Last month, chemists in many states went on a day’s strike to protest against some proposed norm about the sale of antibiotics. Not many cared about it. The issue at hand, however, deserved more serious attention. It concerns the lives of one and all.
The grounds for chemists to shut down shop was the government’s reported move to check over-the-counter sale of antibiotics, and to make prescriptions compulsory for selling such drugs. The government ostensibly wants to control the menace of antibiotic resistance. And this it intends to do not only by making prescriptions compulsory, but by making it legally binding on chemists to keep a copy of the prescription too. This is what got the goat of chemists.

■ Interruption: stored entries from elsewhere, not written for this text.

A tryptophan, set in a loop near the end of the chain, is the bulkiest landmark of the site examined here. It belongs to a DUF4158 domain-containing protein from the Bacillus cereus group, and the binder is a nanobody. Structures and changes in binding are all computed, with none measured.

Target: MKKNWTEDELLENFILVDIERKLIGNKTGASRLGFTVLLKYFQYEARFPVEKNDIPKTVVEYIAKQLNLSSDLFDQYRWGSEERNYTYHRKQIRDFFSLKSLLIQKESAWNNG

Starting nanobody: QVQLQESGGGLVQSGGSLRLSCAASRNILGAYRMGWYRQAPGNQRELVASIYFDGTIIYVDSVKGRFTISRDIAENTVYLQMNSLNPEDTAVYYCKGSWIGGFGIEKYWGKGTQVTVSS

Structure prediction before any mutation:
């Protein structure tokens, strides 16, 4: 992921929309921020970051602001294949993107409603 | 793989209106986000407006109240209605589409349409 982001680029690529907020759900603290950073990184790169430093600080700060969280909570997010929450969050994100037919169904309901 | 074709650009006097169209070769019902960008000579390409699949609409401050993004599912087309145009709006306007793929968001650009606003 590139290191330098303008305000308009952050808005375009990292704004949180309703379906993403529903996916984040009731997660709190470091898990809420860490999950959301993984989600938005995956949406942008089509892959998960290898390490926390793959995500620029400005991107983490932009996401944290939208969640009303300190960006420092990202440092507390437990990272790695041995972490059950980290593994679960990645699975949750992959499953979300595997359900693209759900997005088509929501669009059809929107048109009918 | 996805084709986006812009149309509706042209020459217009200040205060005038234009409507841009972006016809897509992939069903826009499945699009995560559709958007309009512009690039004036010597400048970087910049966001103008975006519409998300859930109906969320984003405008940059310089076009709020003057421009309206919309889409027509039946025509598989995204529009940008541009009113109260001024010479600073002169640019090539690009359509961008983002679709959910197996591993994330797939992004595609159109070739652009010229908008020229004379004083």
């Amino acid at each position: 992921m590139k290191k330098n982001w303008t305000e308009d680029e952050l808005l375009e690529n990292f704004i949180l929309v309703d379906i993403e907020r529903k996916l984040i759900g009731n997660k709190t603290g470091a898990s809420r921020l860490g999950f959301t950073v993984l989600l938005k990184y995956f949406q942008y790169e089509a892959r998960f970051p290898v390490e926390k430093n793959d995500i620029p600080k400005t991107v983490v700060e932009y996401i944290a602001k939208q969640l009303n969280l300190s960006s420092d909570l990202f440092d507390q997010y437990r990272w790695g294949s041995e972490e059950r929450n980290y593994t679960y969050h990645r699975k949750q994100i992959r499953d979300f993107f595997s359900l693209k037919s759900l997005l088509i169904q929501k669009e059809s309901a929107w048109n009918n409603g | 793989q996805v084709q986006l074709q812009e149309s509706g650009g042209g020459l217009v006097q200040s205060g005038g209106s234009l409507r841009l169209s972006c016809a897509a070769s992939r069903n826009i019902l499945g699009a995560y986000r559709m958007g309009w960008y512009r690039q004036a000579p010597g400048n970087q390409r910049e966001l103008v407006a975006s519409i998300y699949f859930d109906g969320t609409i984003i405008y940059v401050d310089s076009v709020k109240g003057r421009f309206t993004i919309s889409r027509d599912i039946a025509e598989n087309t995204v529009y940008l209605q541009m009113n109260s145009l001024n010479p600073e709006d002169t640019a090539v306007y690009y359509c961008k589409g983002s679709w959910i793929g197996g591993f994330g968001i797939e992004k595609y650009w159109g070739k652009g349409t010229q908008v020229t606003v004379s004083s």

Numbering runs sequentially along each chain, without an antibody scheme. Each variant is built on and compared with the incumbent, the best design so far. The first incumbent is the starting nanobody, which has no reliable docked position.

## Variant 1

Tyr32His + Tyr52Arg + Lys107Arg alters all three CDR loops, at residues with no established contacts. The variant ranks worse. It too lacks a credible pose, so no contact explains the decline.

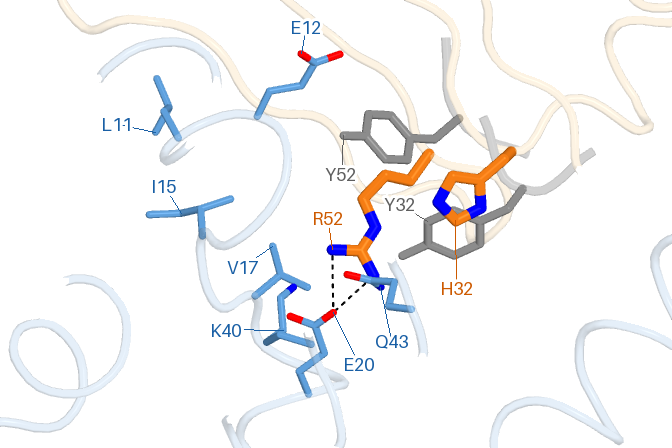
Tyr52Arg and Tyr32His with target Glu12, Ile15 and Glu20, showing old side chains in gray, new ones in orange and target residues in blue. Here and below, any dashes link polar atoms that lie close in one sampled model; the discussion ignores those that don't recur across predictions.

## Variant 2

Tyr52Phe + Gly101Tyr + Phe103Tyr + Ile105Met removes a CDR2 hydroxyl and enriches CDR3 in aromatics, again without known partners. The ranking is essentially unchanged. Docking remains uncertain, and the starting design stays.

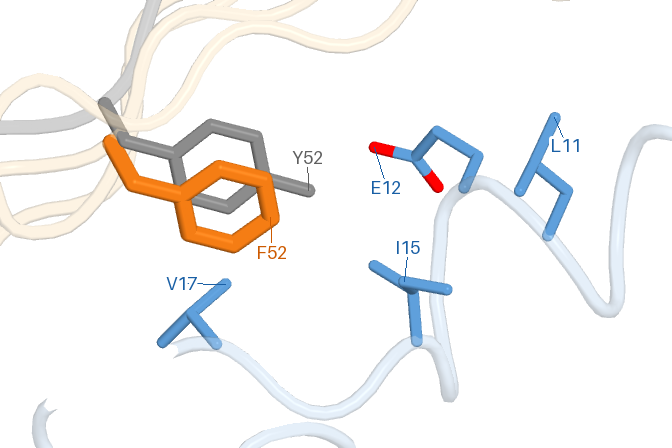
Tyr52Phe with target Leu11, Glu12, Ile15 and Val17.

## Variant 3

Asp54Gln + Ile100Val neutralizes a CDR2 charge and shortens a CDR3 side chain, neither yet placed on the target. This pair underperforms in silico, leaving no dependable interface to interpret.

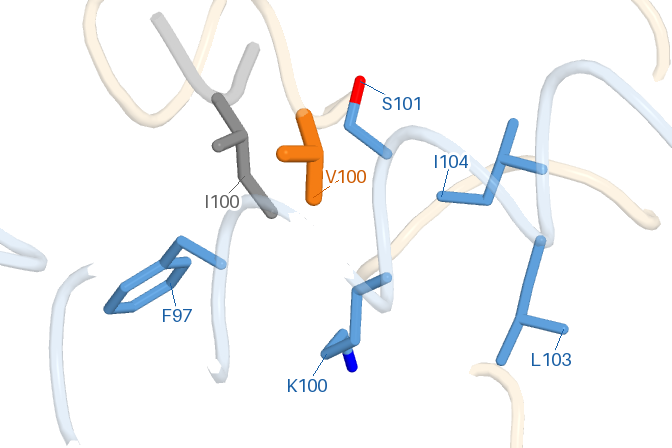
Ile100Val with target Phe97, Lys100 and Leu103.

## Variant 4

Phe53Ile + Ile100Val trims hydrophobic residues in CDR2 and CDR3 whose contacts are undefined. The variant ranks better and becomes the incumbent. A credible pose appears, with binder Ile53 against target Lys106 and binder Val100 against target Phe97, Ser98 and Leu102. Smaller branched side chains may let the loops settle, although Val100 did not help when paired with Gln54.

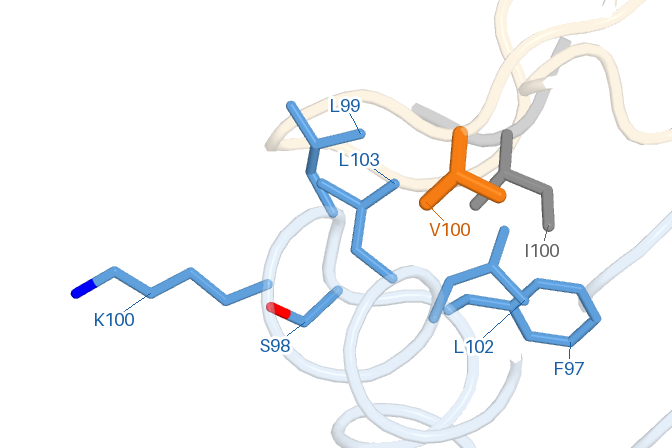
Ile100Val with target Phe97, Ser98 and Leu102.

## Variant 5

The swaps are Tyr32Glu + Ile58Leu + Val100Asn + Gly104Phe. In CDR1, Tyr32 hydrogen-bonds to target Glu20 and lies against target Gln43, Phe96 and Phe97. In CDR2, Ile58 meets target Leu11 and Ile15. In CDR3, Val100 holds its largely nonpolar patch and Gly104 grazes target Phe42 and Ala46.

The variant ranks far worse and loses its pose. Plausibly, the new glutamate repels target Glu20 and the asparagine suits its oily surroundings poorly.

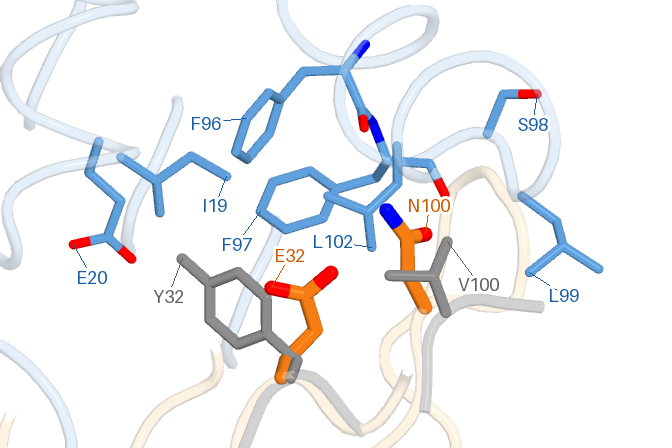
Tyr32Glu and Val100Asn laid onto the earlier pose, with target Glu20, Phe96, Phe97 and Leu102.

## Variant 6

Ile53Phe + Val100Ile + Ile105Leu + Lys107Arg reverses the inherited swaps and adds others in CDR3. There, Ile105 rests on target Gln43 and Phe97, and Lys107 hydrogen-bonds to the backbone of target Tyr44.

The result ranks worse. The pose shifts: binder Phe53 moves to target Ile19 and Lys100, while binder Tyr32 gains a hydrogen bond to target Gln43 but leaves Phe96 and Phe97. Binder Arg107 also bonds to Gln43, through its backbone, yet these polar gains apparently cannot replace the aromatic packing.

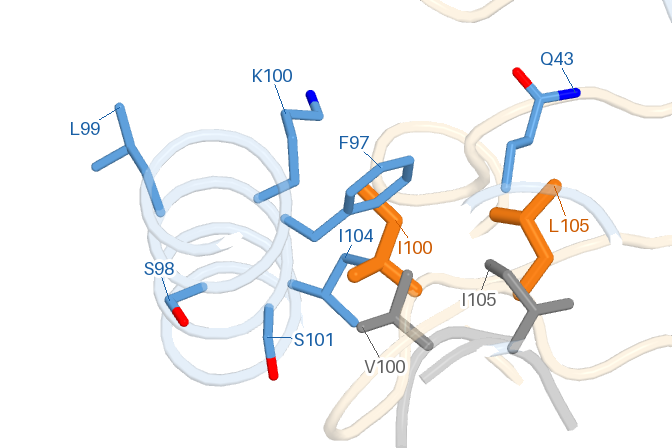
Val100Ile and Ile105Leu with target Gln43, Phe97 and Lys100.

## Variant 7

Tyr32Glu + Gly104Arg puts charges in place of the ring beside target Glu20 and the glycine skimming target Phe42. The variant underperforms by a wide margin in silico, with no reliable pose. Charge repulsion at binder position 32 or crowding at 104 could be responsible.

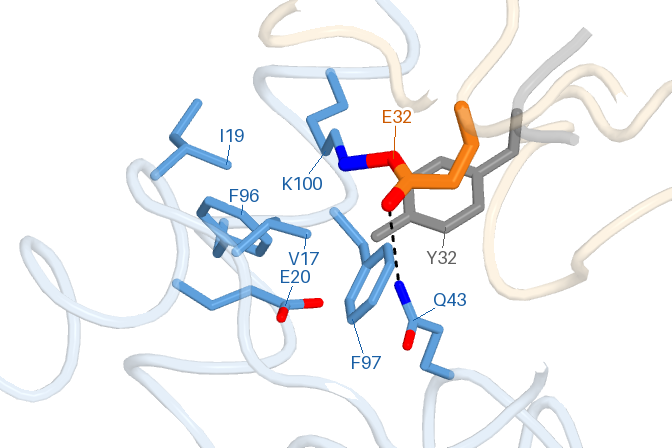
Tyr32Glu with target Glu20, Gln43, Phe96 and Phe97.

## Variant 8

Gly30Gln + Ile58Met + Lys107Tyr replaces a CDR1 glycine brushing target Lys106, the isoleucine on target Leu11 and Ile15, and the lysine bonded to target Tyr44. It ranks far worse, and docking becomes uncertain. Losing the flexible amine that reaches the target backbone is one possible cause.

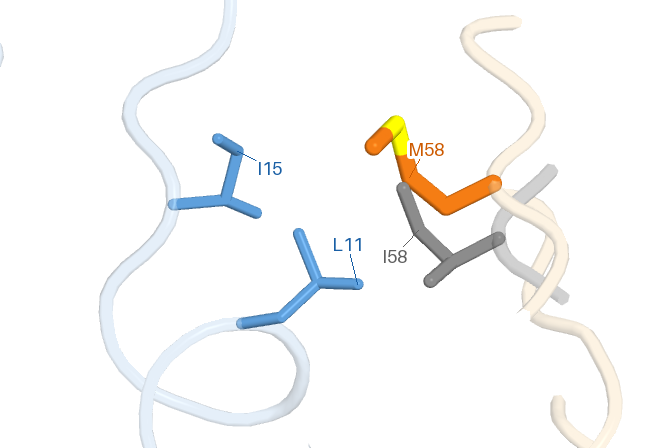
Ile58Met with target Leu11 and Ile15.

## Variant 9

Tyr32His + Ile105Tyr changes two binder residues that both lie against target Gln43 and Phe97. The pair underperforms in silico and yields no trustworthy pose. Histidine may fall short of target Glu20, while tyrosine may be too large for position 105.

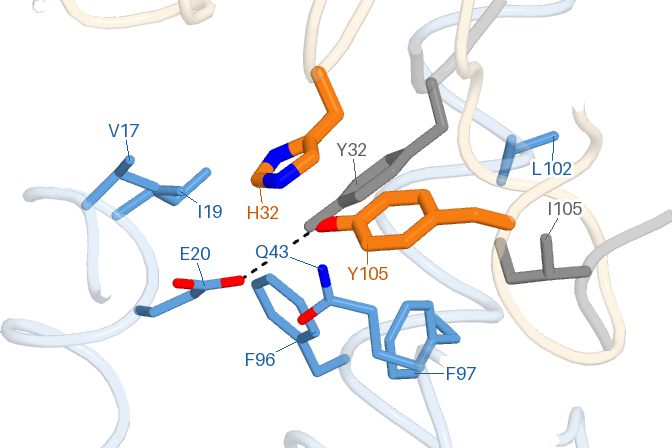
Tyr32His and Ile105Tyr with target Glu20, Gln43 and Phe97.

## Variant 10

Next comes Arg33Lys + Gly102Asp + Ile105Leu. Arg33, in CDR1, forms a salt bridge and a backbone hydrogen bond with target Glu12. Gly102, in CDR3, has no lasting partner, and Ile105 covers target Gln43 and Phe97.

The chemists, no saints themselves as anyone would know, have a reason to be irked. Going by the sheer volume of antibiotics that are prescribed in India (roughly two out of every three prescriptions include one or more antibiotics/antibacterials), it would be unmanageable in a matter of days for them to keep copies of prescriptions just to please the law. But then, the government has the knack for coming up with solutions that are not practical or feasible.
For their part, chemists have now got the ruse to come up with their own set of unreasonable demands – they want two of their representatives to be on the technical advisory board that is studying the new norms. UPA-II surely knows how to cook its own goose.

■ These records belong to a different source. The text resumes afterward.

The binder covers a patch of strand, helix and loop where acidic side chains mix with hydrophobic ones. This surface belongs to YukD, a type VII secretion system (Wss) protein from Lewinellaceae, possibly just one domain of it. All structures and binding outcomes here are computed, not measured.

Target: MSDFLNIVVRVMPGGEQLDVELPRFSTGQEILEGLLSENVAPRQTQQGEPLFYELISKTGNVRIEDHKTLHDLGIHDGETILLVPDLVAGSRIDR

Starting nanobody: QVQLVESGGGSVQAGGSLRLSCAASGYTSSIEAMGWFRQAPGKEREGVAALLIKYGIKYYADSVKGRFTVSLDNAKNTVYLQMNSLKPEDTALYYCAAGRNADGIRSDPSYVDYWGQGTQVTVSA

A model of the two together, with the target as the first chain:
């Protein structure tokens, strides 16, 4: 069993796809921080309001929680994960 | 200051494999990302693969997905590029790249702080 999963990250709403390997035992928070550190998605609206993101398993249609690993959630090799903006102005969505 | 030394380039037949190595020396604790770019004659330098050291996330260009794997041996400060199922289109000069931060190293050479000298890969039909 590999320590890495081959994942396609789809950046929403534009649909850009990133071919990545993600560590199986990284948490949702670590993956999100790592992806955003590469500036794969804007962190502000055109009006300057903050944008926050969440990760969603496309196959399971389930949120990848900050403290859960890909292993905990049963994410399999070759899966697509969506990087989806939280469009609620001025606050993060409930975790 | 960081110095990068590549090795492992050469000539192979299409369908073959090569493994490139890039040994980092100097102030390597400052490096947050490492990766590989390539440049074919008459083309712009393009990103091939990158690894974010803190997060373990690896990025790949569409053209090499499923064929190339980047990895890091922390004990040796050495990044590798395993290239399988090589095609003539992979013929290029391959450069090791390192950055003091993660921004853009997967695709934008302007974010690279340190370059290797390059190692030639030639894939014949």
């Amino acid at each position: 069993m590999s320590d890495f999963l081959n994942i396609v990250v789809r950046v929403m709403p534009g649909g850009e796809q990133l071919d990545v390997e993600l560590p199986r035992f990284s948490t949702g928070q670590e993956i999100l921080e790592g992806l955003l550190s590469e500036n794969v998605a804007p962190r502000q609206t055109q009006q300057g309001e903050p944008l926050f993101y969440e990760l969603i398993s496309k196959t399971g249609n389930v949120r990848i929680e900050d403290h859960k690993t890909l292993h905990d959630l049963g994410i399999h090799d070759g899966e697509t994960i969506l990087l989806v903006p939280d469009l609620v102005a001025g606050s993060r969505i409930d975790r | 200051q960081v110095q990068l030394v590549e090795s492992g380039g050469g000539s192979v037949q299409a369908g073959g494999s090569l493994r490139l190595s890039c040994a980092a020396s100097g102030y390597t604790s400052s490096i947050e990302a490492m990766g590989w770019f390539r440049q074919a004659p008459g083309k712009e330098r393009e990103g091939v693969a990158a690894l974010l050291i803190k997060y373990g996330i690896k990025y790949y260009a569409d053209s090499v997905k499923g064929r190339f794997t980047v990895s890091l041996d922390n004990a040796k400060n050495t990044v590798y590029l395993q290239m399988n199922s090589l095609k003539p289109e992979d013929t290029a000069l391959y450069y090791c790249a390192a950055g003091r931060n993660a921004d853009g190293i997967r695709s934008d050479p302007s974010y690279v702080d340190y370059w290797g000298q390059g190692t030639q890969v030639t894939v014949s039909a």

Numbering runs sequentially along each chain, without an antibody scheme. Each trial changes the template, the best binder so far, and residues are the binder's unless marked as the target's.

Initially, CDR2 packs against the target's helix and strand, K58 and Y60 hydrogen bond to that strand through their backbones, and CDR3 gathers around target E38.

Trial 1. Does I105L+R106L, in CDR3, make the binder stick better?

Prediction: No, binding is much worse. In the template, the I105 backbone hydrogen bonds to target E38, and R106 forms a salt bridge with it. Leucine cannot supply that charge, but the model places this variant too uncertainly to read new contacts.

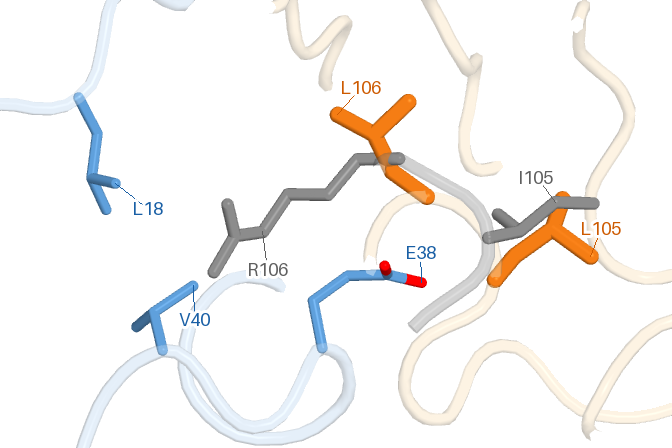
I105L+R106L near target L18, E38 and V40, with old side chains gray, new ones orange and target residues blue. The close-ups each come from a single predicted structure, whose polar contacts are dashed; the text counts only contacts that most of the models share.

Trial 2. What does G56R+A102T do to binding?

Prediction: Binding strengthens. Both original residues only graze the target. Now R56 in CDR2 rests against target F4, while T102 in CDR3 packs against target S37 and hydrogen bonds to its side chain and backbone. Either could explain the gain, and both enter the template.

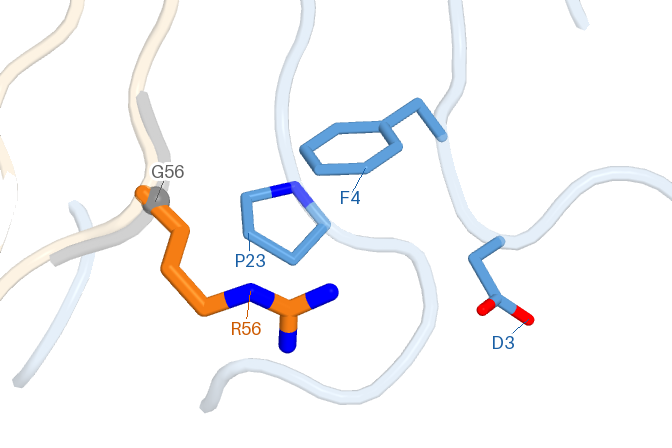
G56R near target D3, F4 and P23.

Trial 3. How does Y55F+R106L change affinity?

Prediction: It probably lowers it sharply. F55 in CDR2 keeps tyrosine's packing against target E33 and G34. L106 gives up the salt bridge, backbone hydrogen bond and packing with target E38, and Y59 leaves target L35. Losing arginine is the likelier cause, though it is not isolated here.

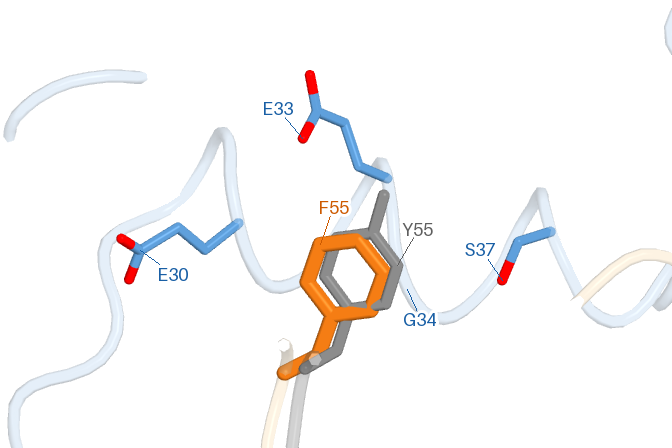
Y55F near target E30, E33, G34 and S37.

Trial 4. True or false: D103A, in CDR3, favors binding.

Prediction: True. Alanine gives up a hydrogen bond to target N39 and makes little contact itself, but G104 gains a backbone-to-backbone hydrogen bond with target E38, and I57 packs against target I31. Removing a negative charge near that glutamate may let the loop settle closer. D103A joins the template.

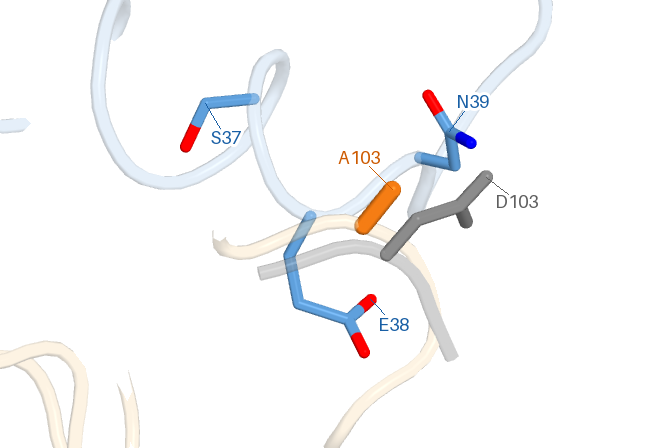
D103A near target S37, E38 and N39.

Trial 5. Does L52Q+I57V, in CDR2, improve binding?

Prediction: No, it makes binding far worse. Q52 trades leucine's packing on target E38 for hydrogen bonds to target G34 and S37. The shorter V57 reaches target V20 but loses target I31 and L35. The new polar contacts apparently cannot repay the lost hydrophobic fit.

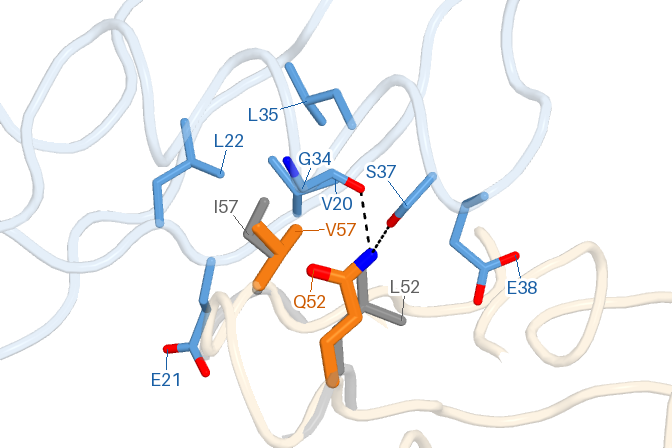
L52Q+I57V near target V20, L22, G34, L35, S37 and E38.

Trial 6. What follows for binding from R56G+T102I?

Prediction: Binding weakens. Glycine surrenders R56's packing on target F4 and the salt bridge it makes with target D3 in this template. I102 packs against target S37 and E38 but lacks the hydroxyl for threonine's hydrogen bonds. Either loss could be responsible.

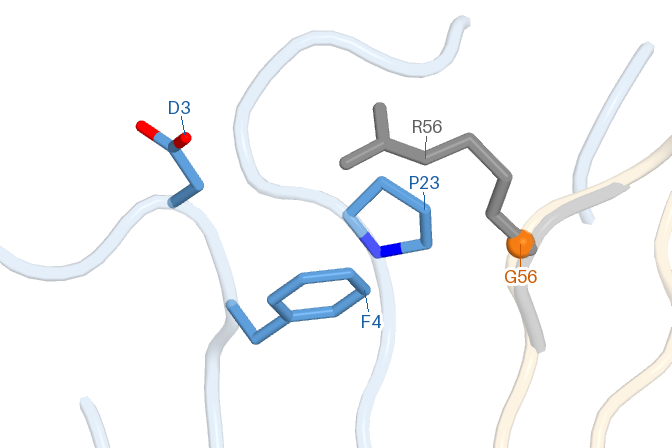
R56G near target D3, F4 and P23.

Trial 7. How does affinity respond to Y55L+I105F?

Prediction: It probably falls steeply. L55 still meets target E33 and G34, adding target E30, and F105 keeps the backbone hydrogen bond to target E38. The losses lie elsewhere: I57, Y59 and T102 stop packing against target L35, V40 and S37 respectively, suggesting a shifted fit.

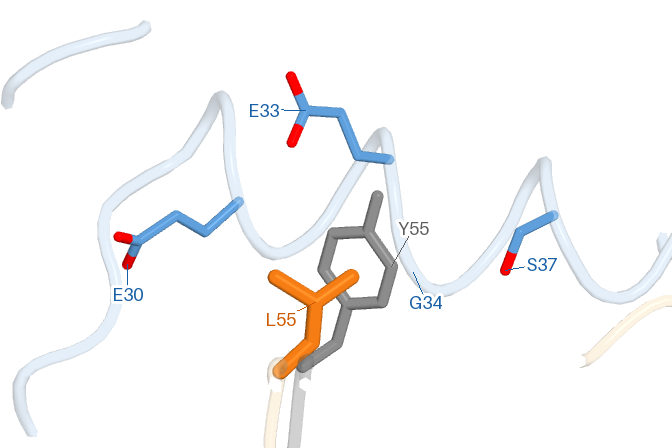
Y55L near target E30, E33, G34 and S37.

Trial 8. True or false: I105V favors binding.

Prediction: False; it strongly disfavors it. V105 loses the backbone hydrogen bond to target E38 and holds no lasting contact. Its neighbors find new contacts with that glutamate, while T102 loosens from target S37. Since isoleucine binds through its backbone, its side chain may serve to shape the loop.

The problem – that of antibiotic resistance, however, remains. Antibiotic resistance or better antimicrobial resistance (AMR) frequently pops up in news items. The last time it did was in April when a Cardiff University-led team found new strains of resistant bacteria in New Delhi’s drinking water supply, including species which cause cholera and dysentery. The findings were the first evidence of the environmental spread of the highly drug resistant, disease-causing bacteria NDM-1, which had previously been found only in hospitals. This was bad news.
This, and many studies in the past, would have been at the back of the mind of the Ministry of Health and Family Welfare. AMR is certainly a public health hazard and needs to be brought under control, but the way the ministry has tried to go about it clearly indicates that it either has no understanding of the problem, or just wants to throw the baby with the bath-water. Perhaps it can only think of bureaucratic solutions to scientific problems.
For the uninitiated, AMR is resistance of a microorganism to an antimicrobial medicine to which it was previously sensitive. Resistant organisms (they include bacteria, viruses and some parasites) are able to withstand attack by antimicrobial medicines, such as antibiotics, antivirals, and antimalarials, so that standard treatments become ineffective and infections persist and may spread to others. AMR is a consequence of the use, particularly the misuse, of antimicrobial medicines and develops when a microorganism mutates or acquires a resistance gene. (WHO)
The World Health Organization (WHO) says, “Inappropriate and irrational use of medicines provides favourable conditions for resistant microorganisms to emerge and spread. For example, when patients do not take the full course of a prescribed antimicrobial or when poor quality antimicrobials are used, resistant microorganisms can emerge and spread.”
Here are 10 ways that the AMR menace can be tackled, if not brought under total control:
- Pharmaceutical companies are wont to launch new antibiotics or antibacterials every few weeks/months. They usually phase out earlier products in favour of what they call higher-generation antibiotics. This unethical industry must be controlled first.
- At the personal level, AMR takes roots when patients don’t complete an antibiotic course. Doctors must ensure that patients are encouraged to complete a course.
- In a country like India, most patients do not even buy a full antibiotic course from the chemists since prices are usually prohibitive. This needs to be addressed.
- Doctors too need to resist the temptation to prescribe higher antibiotics when lesser ones can serve the purpose.
- The plan of the government to introduce the dual prescription norm to control over-the-counter (OTC) sales of antibiotics cannot be gulped down simply because most drugs are not OTCs in the first place. Scheduled drugs should never be sold OTC.
- Monitoring of drug usage is practically non-existent in India. Studies conducted are usually based on sample sizes that are never big or diverse enough for a country like India. Studying sales of, say, the antibacterial norfloxacin, for instance, is not the same as finding out about the market size of plasma TVs.
- The entire prescription regime in India is flawed. Doctors have to perforce use their imagination while prescribing drugs, not knowing who’s resistant or hypersensitive to which drug. Without preliminary tests, a doctor can at best, only guess.
- Most doctors, barring those engaged in research or academics, are barely able to keep pace with the way the pharmaceutical industry, particularly the money-driven antibiotic segment, has been evolving. It ought to be up to either the government or the Medical Council of India to fill in the information gap.
- Medicines are all about people. The people have to be involved in the process anyhow. How this can be done, though definitely monumental, is a different story.
- The current Union Minister for Health and Family Welfare himself is a problem. He’s a man who believes that if couples of a reproductive age watch television at night, they won’t have the time to procreate, and hence population would remain in check.
Whether corruption has a direct impact on everyone’s lives may be debatable, but AMR is something that can get anyone killed.
(The author of this piece has worked in the pharmaceutical industry and sold drugs for one of India’s largest antibiotic manufacturers.)